● **WORK ORDER**: Transcribe, starting at the line with "L28 adds contact" and ending at the line with "## 9. F2→W + F9→L + L22→M", every line of the material below exactly, but leave out the pictures and anything outside that span.

....................

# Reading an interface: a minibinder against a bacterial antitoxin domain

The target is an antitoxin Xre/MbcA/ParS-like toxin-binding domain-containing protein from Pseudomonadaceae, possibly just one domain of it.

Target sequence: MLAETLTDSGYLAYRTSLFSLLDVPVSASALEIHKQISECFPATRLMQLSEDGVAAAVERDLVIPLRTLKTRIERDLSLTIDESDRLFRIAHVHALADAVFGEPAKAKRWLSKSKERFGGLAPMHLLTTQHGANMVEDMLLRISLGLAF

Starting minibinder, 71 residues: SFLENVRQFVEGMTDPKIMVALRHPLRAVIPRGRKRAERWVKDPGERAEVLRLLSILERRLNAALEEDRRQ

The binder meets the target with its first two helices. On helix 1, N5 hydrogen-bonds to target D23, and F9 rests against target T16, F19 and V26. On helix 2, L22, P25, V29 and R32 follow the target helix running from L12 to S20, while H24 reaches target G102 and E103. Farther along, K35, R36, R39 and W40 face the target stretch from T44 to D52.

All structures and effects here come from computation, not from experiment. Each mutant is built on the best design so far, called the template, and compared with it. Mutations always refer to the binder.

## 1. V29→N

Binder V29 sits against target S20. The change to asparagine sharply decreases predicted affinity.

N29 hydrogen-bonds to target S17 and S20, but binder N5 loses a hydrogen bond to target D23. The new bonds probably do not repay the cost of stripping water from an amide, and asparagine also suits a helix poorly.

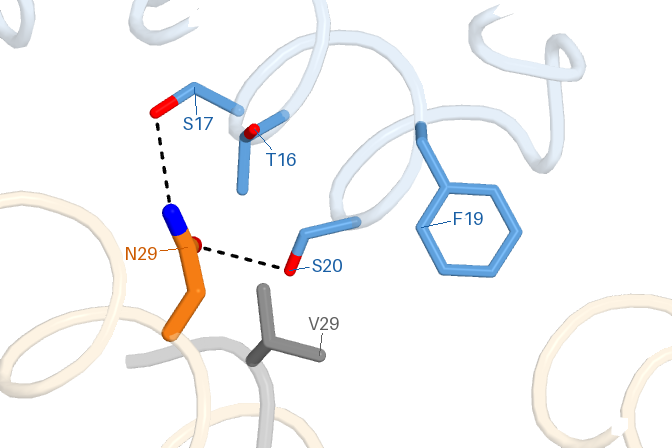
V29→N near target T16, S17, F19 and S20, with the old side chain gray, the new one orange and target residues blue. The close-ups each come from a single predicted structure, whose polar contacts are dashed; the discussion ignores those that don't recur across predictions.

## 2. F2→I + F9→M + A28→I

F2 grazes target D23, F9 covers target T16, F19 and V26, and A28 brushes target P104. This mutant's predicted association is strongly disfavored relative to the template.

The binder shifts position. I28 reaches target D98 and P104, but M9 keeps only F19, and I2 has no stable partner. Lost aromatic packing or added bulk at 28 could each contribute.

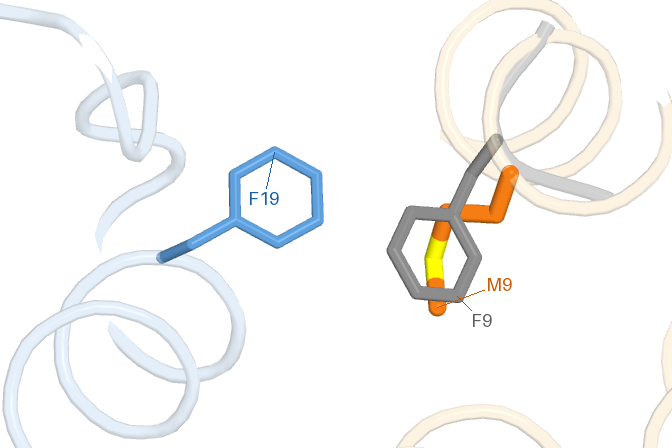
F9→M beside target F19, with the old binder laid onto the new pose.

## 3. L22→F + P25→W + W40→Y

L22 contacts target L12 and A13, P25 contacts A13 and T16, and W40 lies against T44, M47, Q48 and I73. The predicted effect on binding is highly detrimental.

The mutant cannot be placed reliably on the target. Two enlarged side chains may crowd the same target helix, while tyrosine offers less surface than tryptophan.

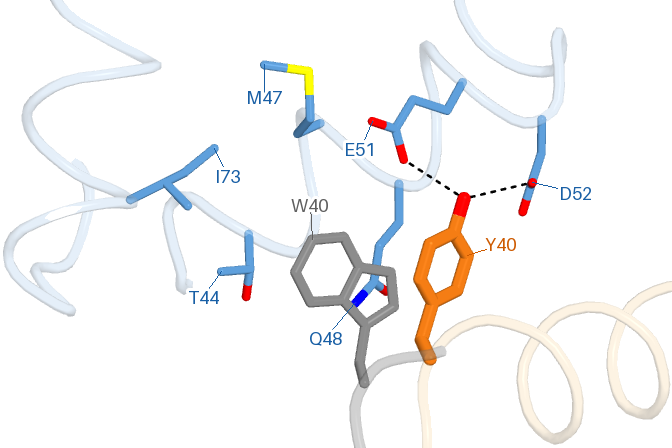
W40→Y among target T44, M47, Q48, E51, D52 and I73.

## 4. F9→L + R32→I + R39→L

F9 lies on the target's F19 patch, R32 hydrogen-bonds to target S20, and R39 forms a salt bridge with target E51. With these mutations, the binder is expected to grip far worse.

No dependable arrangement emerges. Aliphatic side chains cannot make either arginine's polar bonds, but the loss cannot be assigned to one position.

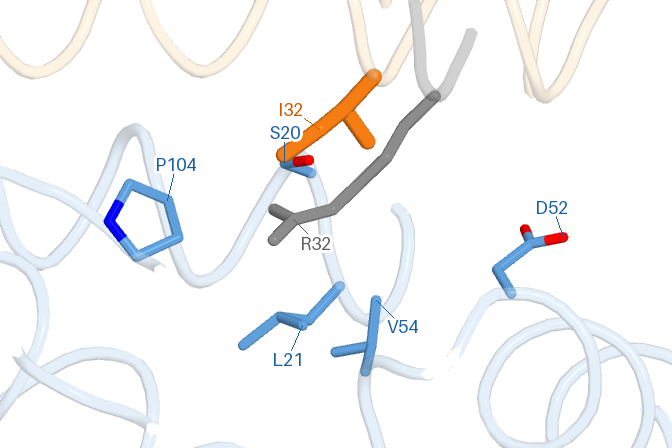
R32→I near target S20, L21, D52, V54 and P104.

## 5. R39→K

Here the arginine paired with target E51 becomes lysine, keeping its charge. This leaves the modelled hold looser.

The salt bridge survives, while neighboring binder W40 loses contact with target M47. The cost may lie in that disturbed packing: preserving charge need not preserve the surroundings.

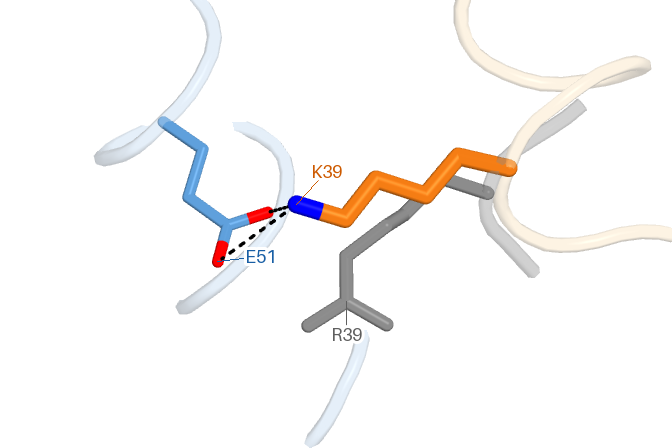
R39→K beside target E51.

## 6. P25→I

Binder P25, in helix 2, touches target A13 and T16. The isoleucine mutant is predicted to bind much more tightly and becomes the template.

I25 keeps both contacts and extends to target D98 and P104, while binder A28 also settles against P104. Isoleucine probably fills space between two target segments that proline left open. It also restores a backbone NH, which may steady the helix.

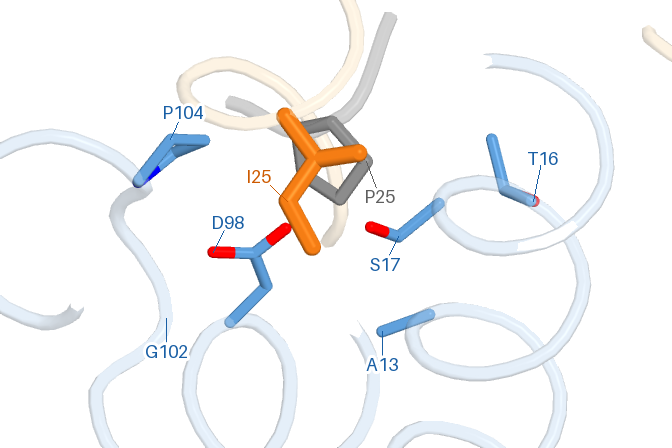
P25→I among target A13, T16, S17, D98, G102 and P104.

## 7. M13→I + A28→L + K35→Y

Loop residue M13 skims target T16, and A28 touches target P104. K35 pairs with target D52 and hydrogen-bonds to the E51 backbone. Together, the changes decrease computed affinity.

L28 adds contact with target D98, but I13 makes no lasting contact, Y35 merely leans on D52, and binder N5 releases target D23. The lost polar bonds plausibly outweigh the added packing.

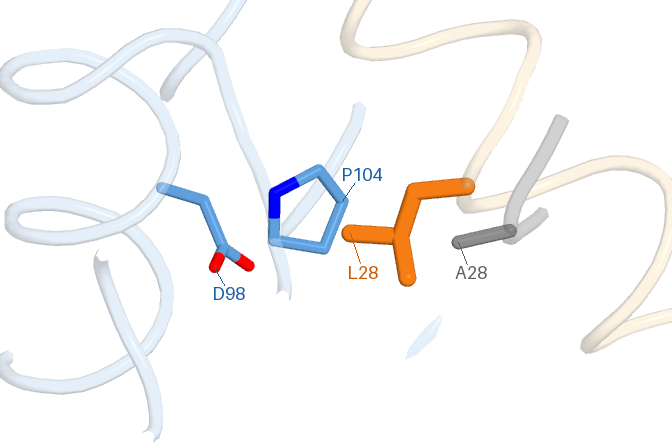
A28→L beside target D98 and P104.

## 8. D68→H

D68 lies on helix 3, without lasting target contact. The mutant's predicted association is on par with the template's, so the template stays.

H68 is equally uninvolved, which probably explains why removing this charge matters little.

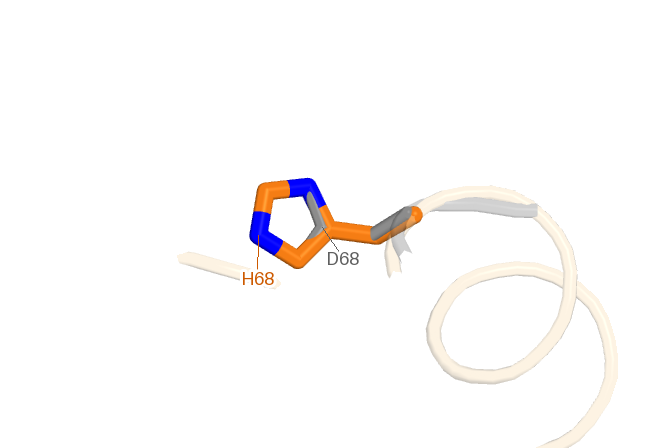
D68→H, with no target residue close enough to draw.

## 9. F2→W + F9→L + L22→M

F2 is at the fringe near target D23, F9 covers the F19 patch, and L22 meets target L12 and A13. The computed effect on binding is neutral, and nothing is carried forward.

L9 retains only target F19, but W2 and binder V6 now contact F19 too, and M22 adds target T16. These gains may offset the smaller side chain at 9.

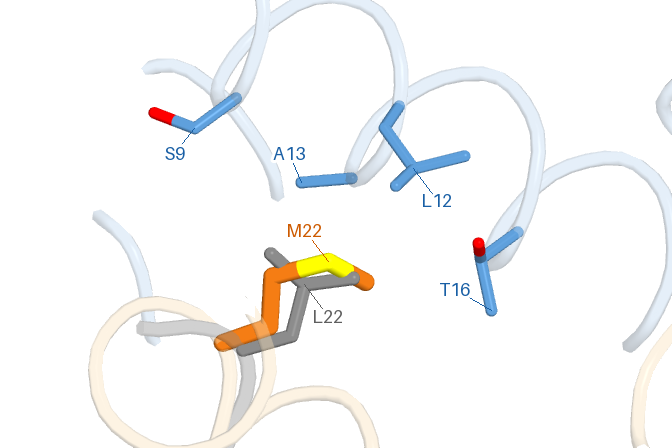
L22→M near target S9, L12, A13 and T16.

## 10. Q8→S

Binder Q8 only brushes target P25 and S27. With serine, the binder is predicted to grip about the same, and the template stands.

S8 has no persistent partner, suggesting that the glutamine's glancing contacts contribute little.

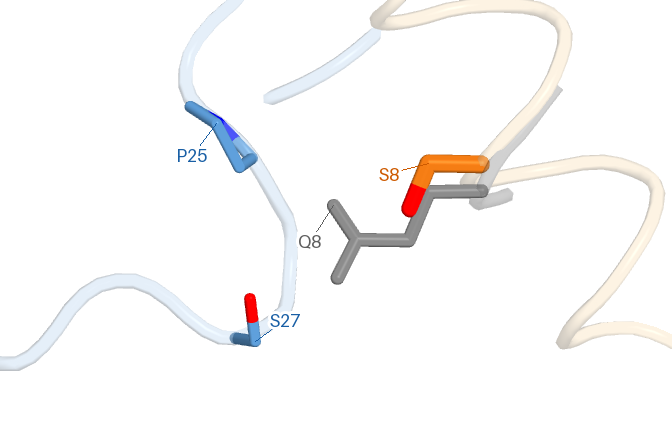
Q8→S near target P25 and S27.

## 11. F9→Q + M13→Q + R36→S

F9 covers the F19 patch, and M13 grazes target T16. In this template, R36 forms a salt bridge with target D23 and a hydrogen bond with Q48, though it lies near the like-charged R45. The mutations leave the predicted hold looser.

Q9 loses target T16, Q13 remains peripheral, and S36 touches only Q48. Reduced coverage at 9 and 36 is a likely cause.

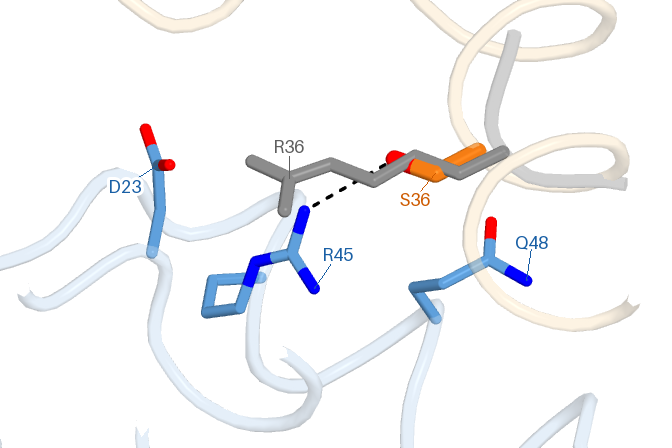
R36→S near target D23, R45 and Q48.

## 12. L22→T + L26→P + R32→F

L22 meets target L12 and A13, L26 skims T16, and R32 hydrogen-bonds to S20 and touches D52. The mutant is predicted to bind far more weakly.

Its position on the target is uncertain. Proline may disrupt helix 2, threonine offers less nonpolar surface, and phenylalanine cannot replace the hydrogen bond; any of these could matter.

....................

● **ANSWER FOR THE TASK**:
L28 adds contact with target D98, but I13 makes no lasting contact, Y35 merely leans on D52, and binder N5 releases target D23. The lost polar bonds plausibly outweigh the added packing.

A28→L beside target D98 and P104.

## 8. D68→H

D68 lies on helix 3, without lasting target contact. The mutant's predicted association is on par with the template's, so the template stays.

H68 is equally uninvolved, which probably explains why removing this charge matters little.

D68→H, with no target residue close enough to draw.

## 9. F2→W + F9→L + L22→M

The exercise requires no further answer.